▸ Your task: In the listing below, find the line containing "Tutor: It is predicted to be much" and the line containing "The two are", then copy exactly everything from the first through the second, except the pictures.

▸ Available data:
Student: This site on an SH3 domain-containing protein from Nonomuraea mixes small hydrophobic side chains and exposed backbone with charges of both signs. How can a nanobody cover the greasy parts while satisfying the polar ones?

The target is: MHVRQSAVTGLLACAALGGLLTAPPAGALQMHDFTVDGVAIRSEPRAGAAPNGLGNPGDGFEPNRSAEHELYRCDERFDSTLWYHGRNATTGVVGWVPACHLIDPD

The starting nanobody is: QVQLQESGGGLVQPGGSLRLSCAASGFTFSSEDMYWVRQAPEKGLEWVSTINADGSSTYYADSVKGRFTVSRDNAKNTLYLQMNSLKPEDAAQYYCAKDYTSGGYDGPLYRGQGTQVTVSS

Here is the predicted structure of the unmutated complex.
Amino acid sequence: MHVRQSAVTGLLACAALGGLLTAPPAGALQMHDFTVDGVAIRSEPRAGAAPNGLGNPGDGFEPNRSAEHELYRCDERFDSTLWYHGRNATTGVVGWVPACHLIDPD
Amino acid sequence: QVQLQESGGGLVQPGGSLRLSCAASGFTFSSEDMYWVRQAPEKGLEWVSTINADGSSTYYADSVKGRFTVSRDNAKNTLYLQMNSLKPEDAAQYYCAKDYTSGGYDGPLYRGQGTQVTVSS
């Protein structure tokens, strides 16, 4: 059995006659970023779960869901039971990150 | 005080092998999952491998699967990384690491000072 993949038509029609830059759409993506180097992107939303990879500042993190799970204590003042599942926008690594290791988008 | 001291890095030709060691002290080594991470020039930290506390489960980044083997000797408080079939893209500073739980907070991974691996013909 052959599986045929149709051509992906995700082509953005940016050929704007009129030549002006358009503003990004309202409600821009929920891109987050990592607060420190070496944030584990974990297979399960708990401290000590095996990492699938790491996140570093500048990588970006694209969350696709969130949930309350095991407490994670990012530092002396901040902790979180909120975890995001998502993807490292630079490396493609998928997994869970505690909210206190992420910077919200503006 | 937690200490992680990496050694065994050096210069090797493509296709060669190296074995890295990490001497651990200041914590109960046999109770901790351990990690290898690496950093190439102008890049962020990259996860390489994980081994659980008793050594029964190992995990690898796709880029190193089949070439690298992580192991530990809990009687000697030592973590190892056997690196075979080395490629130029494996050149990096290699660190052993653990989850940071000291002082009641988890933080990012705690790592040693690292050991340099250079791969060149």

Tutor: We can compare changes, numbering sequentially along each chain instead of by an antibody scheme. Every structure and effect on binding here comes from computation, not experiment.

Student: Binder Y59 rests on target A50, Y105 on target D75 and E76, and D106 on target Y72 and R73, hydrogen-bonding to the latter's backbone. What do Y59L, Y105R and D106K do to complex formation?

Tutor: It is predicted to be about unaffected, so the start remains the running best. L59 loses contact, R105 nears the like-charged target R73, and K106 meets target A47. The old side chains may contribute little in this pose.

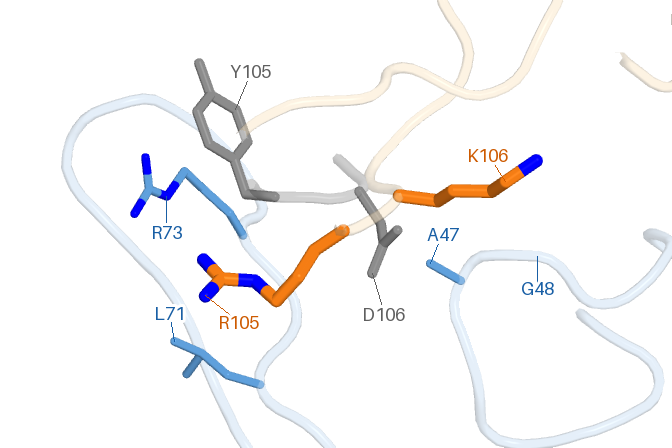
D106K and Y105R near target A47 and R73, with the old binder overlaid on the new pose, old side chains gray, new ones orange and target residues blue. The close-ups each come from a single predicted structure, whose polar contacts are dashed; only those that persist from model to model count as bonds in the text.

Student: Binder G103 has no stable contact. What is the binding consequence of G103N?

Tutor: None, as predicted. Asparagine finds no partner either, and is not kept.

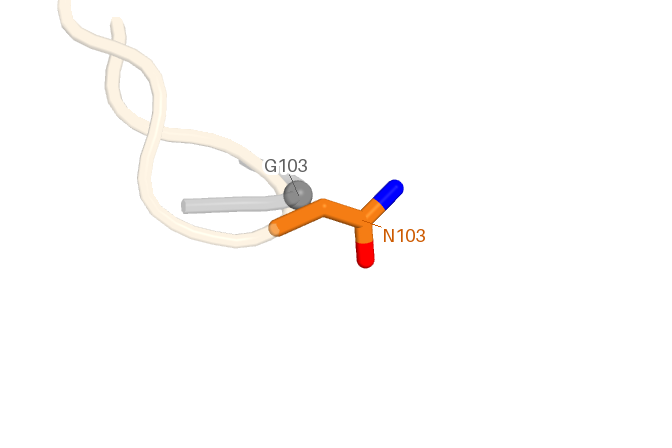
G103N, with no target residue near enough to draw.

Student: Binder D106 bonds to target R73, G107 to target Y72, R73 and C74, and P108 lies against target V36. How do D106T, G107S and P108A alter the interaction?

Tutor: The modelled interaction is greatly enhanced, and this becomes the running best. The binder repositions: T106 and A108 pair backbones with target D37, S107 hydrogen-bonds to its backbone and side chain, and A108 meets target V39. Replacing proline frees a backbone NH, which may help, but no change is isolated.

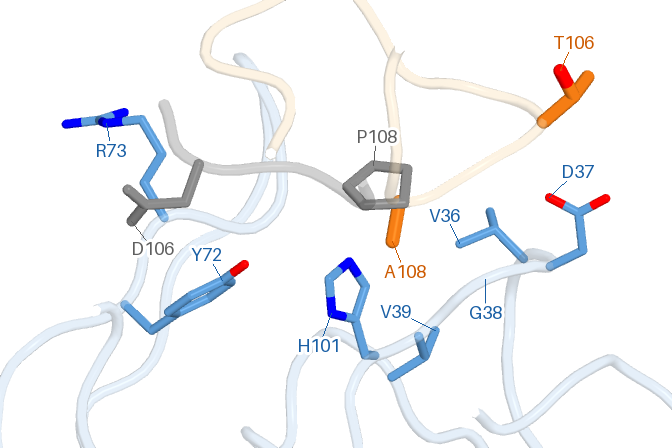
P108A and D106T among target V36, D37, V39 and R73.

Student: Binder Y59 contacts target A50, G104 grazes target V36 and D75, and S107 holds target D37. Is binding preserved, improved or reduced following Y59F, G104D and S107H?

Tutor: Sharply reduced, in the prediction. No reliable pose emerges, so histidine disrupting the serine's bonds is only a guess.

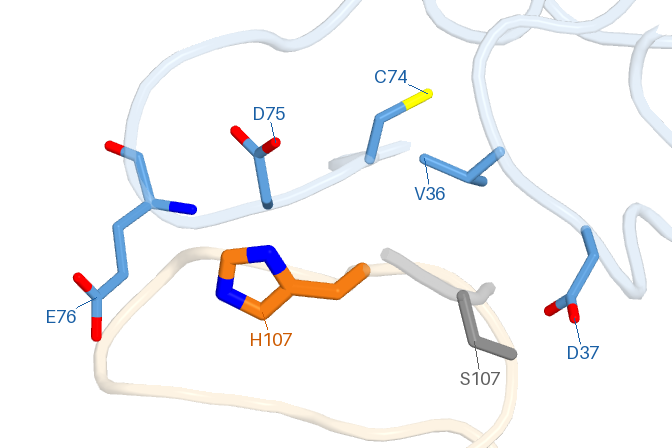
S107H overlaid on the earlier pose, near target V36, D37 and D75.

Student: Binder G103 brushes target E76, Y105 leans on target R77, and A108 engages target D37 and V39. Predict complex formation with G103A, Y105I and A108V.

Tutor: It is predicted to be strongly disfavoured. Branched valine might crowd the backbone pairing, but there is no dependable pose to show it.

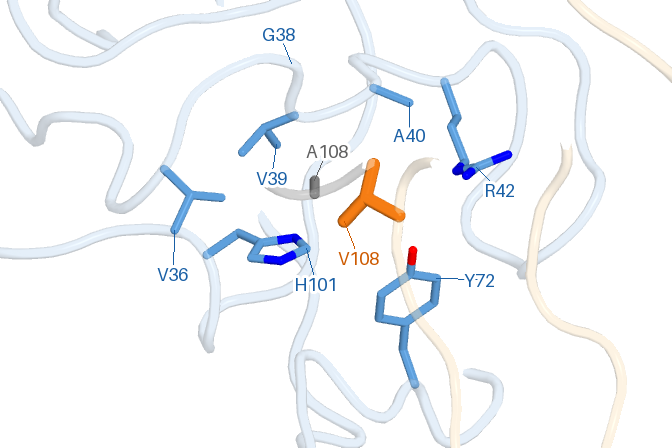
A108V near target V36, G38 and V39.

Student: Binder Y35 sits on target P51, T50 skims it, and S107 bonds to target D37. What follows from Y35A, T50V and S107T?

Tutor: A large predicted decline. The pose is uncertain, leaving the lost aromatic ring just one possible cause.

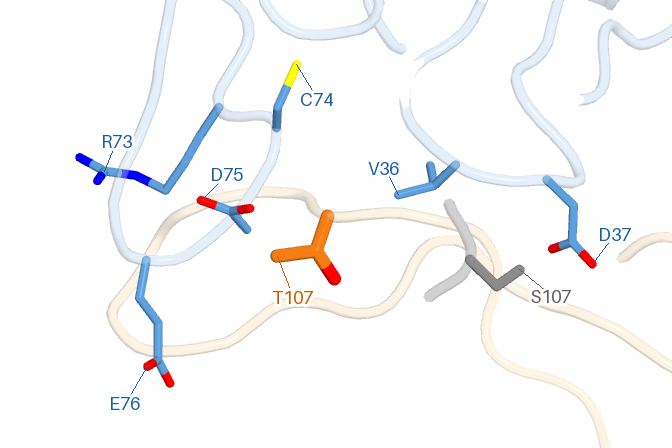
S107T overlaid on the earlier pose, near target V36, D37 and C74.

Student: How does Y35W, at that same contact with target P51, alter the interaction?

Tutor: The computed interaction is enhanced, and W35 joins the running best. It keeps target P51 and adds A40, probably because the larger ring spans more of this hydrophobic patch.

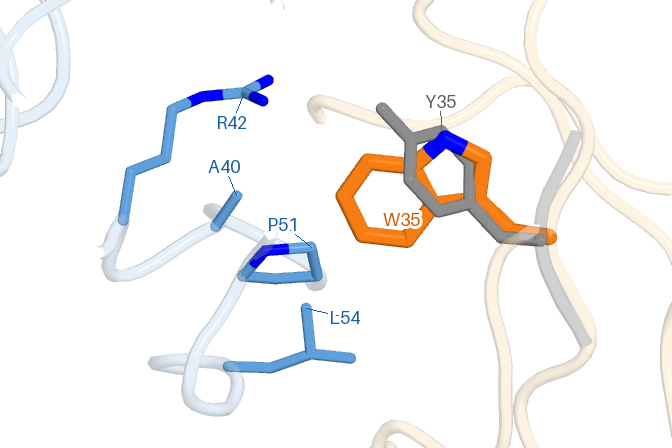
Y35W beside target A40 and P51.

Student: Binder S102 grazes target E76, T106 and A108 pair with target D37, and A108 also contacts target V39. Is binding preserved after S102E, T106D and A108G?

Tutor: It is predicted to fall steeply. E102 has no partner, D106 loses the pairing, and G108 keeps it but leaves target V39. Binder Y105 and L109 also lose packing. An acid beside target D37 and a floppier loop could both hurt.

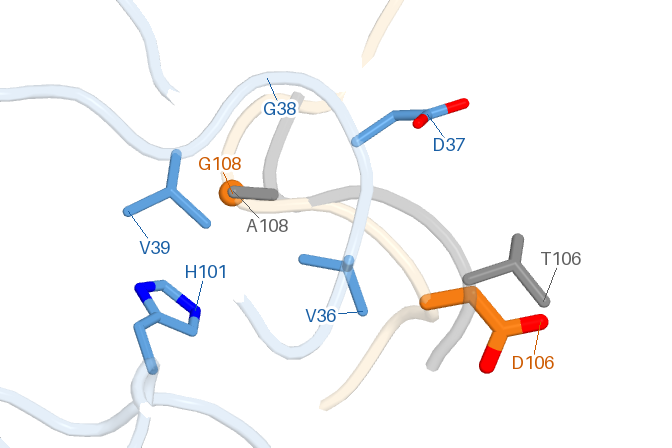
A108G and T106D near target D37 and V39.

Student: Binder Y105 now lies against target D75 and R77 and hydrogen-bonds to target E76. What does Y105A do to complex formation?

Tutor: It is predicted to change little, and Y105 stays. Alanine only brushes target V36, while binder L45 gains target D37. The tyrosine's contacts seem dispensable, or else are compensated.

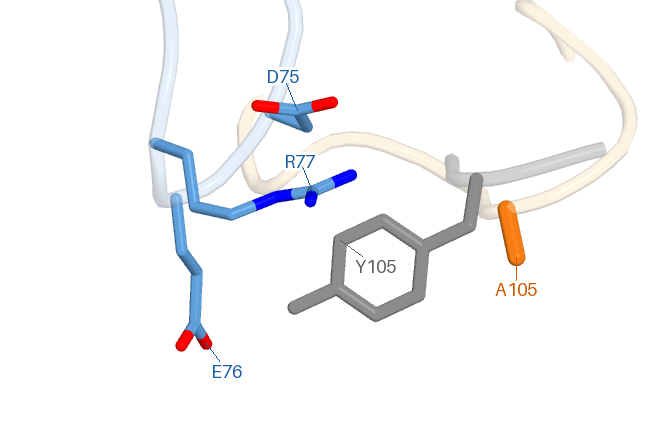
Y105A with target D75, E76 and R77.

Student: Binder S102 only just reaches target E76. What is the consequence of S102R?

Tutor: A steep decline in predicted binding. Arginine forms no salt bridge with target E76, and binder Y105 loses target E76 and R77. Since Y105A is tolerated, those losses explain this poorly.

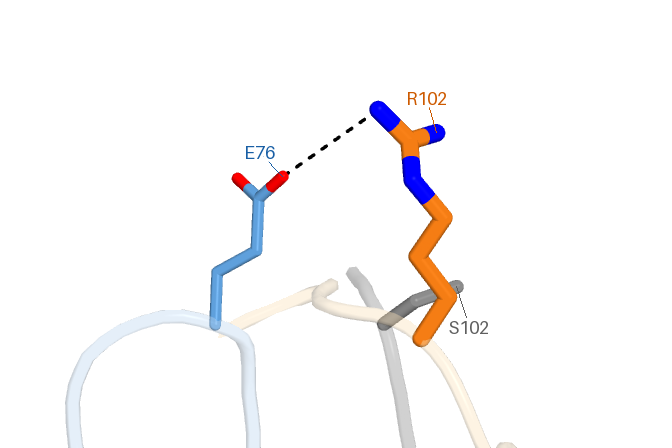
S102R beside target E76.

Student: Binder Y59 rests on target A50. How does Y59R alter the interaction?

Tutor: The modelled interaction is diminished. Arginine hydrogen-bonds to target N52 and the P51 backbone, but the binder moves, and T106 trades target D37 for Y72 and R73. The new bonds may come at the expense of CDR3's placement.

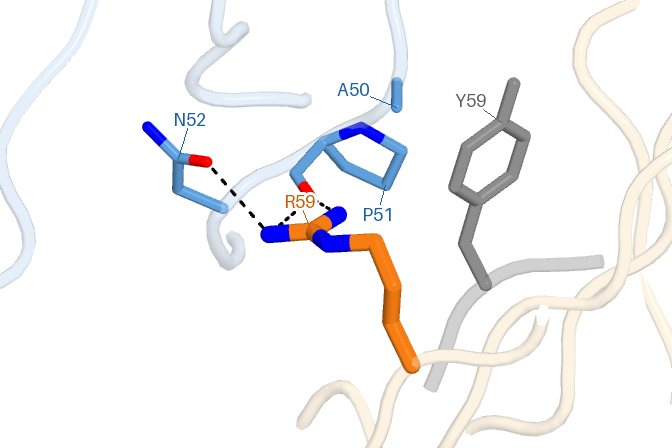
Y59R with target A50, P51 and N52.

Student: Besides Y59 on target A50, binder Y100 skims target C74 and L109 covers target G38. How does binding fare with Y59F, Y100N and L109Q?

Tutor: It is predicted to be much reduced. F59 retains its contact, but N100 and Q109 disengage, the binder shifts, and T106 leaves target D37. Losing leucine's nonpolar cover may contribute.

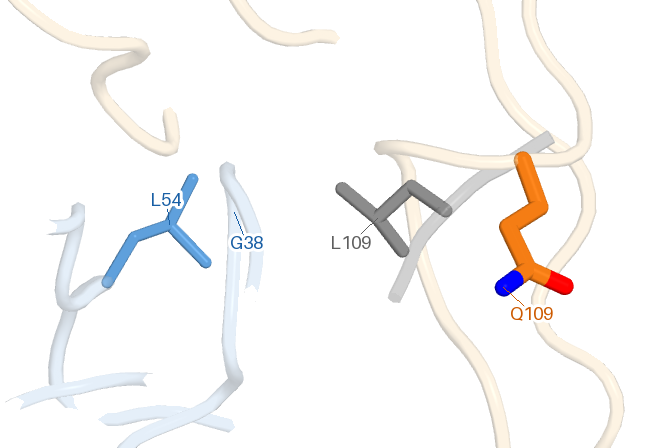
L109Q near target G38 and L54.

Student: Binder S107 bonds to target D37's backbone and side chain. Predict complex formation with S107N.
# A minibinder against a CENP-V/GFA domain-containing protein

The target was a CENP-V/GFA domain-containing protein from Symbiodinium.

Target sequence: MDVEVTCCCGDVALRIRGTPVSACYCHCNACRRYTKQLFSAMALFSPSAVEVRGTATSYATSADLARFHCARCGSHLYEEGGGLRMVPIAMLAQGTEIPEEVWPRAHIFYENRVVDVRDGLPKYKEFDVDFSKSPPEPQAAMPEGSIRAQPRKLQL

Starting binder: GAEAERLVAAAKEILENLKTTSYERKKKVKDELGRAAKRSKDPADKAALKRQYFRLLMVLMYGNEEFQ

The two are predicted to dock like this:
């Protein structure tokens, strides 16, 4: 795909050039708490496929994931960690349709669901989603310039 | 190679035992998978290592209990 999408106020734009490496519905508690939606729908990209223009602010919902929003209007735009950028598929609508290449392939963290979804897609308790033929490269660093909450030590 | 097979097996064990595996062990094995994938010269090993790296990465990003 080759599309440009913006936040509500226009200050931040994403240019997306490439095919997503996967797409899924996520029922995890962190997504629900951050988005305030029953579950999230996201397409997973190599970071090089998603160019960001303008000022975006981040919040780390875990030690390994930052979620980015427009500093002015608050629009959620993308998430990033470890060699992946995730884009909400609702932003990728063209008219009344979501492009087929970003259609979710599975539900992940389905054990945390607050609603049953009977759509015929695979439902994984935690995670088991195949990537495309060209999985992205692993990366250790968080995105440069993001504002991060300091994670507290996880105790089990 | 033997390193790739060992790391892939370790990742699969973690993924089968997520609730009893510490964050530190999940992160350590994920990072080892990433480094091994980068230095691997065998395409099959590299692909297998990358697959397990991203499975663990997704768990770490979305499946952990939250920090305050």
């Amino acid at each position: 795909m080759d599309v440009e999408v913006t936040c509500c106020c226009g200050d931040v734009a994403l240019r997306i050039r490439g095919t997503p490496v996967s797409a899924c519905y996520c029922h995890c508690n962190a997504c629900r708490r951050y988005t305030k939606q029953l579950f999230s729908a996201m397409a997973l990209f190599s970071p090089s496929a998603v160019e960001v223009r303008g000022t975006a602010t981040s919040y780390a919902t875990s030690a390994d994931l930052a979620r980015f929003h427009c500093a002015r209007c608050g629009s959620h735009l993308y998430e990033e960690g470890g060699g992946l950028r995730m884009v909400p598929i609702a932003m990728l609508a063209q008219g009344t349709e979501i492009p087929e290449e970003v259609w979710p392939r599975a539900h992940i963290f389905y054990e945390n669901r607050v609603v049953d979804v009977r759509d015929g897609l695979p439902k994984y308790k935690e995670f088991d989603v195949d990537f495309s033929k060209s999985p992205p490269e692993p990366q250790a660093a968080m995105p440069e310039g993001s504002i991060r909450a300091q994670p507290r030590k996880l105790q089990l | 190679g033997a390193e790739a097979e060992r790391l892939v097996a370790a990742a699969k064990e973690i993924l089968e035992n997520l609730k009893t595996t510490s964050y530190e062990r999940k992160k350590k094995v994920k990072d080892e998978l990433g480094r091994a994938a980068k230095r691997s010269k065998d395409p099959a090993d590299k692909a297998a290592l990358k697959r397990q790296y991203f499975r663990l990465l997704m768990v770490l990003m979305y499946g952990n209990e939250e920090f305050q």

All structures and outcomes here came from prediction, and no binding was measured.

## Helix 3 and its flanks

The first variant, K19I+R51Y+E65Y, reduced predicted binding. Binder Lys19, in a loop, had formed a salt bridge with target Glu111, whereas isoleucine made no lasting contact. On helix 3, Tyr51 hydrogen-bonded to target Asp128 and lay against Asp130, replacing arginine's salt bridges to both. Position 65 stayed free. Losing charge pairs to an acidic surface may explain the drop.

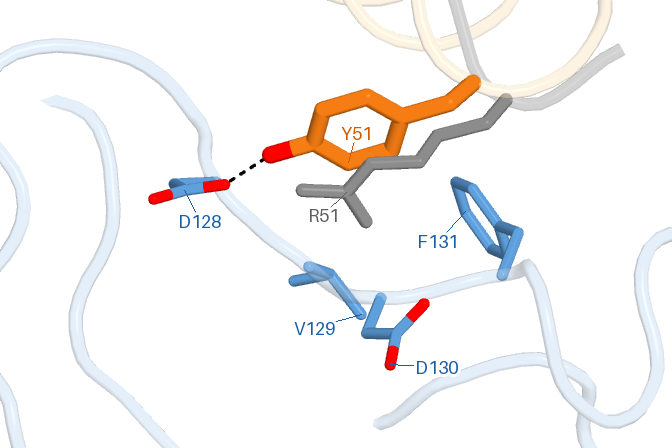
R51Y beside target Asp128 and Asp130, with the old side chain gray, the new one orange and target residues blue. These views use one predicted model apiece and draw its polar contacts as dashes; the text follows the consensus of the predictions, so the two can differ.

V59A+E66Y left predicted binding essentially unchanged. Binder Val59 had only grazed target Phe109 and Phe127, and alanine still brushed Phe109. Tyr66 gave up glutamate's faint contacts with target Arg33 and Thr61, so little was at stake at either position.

▸ Finished exercise:
Tutor: It is predicted to be much reduced. F59 retains its contact, but N100 and Q109 disengage, the binder shifts, and T106 leaves target D37. Losing leucine's nonpolar cover may contribute.

L109Q near target G38 and L54.

Student: Binder S107 bonds to target D37's backbone and side chain. Predict complex formation with S107N.
# A minibinder against a CENP-V/GFA domain-containing protein

The target was a CENP-V/GFA domain-containing protein from Symbiodinium.

Target sequence: MDVEVTCCCGDVALRIRGTPVSACYCHCNACRRYTKQLFSAMALFSPSAVEVRGTATSYATSADLARFHCARCGSHLYEEGGGLRMVPIAMLAQGTEIPEEVWPRAHIFYENRVVDVRDGLPKYKEFDVDFSKSPPEPQAAMPEGSIRAQPRKLQL

Starting binder: GAEAERLVAAAKEILENLKTTSYERKKKVKDELGRAAKRSKDPADKAALKRQYFRLLMVLMYGNEEFQ

The two are predicted to dock like this:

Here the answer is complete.